Ever-conscious of their responsibility to live sustainably, LADA and the Banyabutumbi also recognize that reducing deforestation and localizing water resources mitigates their contribution to global warming.

“The Banyabutumbi can be said to be natural conservationists, as the use of their traditional methods in enhancing [their] livelihoods are interlinked with their culture and the environment,” says Mbabazi. “Due to [these] inter-linkages, the community can easily be involved in issues of conservation alongside other development partners working in the area.”

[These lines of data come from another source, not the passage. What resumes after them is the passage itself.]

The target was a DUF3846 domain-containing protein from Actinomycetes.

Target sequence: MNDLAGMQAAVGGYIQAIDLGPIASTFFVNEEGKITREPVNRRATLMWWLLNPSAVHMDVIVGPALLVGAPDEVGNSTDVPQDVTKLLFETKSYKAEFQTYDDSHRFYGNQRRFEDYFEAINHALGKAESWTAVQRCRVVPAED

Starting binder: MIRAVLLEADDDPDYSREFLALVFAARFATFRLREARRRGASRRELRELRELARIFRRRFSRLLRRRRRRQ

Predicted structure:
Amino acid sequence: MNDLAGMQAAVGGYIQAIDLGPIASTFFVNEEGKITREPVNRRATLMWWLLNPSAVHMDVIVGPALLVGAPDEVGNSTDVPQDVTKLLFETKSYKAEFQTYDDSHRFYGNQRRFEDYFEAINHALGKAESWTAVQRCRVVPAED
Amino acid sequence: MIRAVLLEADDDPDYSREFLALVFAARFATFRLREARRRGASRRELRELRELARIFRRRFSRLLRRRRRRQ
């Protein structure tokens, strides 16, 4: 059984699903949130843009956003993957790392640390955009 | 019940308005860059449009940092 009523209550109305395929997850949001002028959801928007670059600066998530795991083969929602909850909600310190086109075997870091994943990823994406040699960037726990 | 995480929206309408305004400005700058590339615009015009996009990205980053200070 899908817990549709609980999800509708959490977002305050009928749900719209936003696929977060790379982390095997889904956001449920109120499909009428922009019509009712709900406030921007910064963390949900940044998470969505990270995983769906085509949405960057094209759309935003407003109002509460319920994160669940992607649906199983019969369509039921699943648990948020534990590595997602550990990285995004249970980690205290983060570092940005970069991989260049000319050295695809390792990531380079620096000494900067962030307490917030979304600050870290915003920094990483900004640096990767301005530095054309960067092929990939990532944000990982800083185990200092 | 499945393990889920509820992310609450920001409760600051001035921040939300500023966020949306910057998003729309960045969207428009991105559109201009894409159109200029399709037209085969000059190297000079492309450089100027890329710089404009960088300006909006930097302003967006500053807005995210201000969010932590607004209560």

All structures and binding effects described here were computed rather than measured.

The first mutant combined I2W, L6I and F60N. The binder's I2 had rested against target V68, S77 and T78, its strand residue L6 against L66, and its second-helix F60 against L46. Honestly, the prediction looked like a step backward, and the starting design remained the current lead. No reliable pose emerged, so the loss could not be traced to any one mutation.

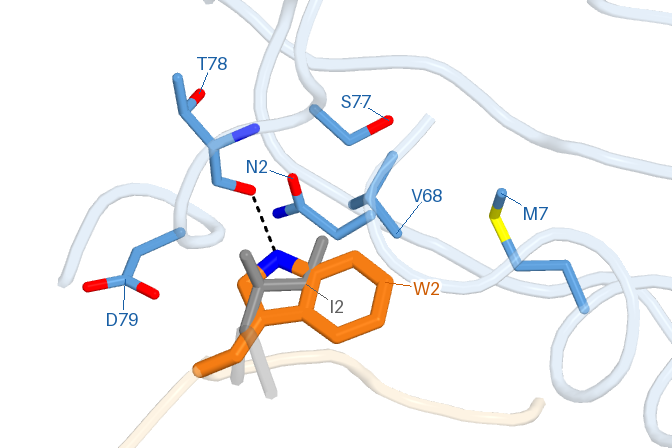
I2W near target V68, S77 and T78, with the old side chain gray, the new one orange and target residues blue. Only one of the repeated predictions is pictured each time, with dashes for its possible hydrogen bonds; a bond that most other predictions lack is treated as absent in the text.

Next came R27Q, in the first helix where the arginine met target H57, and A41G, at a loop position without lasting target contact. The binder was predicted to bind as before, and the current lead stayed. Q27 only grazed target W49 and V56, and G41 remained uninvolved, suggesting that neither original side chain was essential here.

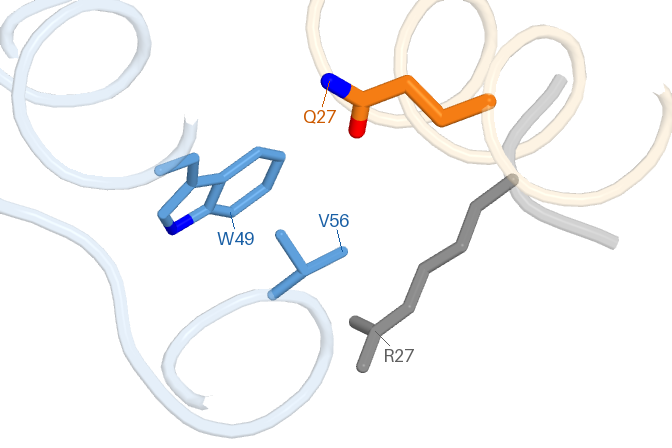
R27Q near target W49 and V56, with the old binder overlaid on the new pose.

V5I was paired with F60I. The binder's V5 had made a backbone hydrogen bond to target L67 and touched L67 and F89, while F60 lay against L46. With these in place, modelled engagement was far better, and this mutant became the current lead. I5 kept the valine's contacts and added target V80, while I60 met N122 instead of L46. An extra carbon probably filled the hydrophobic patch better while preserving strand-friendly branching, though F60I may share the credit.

The involvement of all members of the community, what LADA calls a “bottom-up” approach to development, was key to the project’s success. The Banyabutumbi showed extraordinary dedication and solidarity in addressing their immediate needs, even through considerable hardship due to famine.  “We constructed rain water harvesting tanks at a time when the community lacked food, but as it was part of their contribution to provide lunch to masons, the people worked even harder so they could provide for their families and the masons working towards their community’s development,” says Mbabazi.

He says that allowing members of the community to direct and support their own projects creates a sense of project ownership and cultural solidarity that is essential to the success of any community development effort.

“Through this project, we have managed to bring them together to work for the common good, and in so doing they have had time to reflect on their culture, which was so fast eroding away due to integration with other communities,” says Mbabazi. He added that the Banyabutumbi often sang traditional songs while they worked on this project together.

Since their ancestral origins in the forest, the Banyabutumbi have been known throughout their region as rainmakers. During a long dry spell, they believe that some among them have the power to bring back the rain that sustains their land and their livelihoods. Having taken steps to ensure that when the rain does come it can sustain their community, the Banyabutumbi have cause to sing.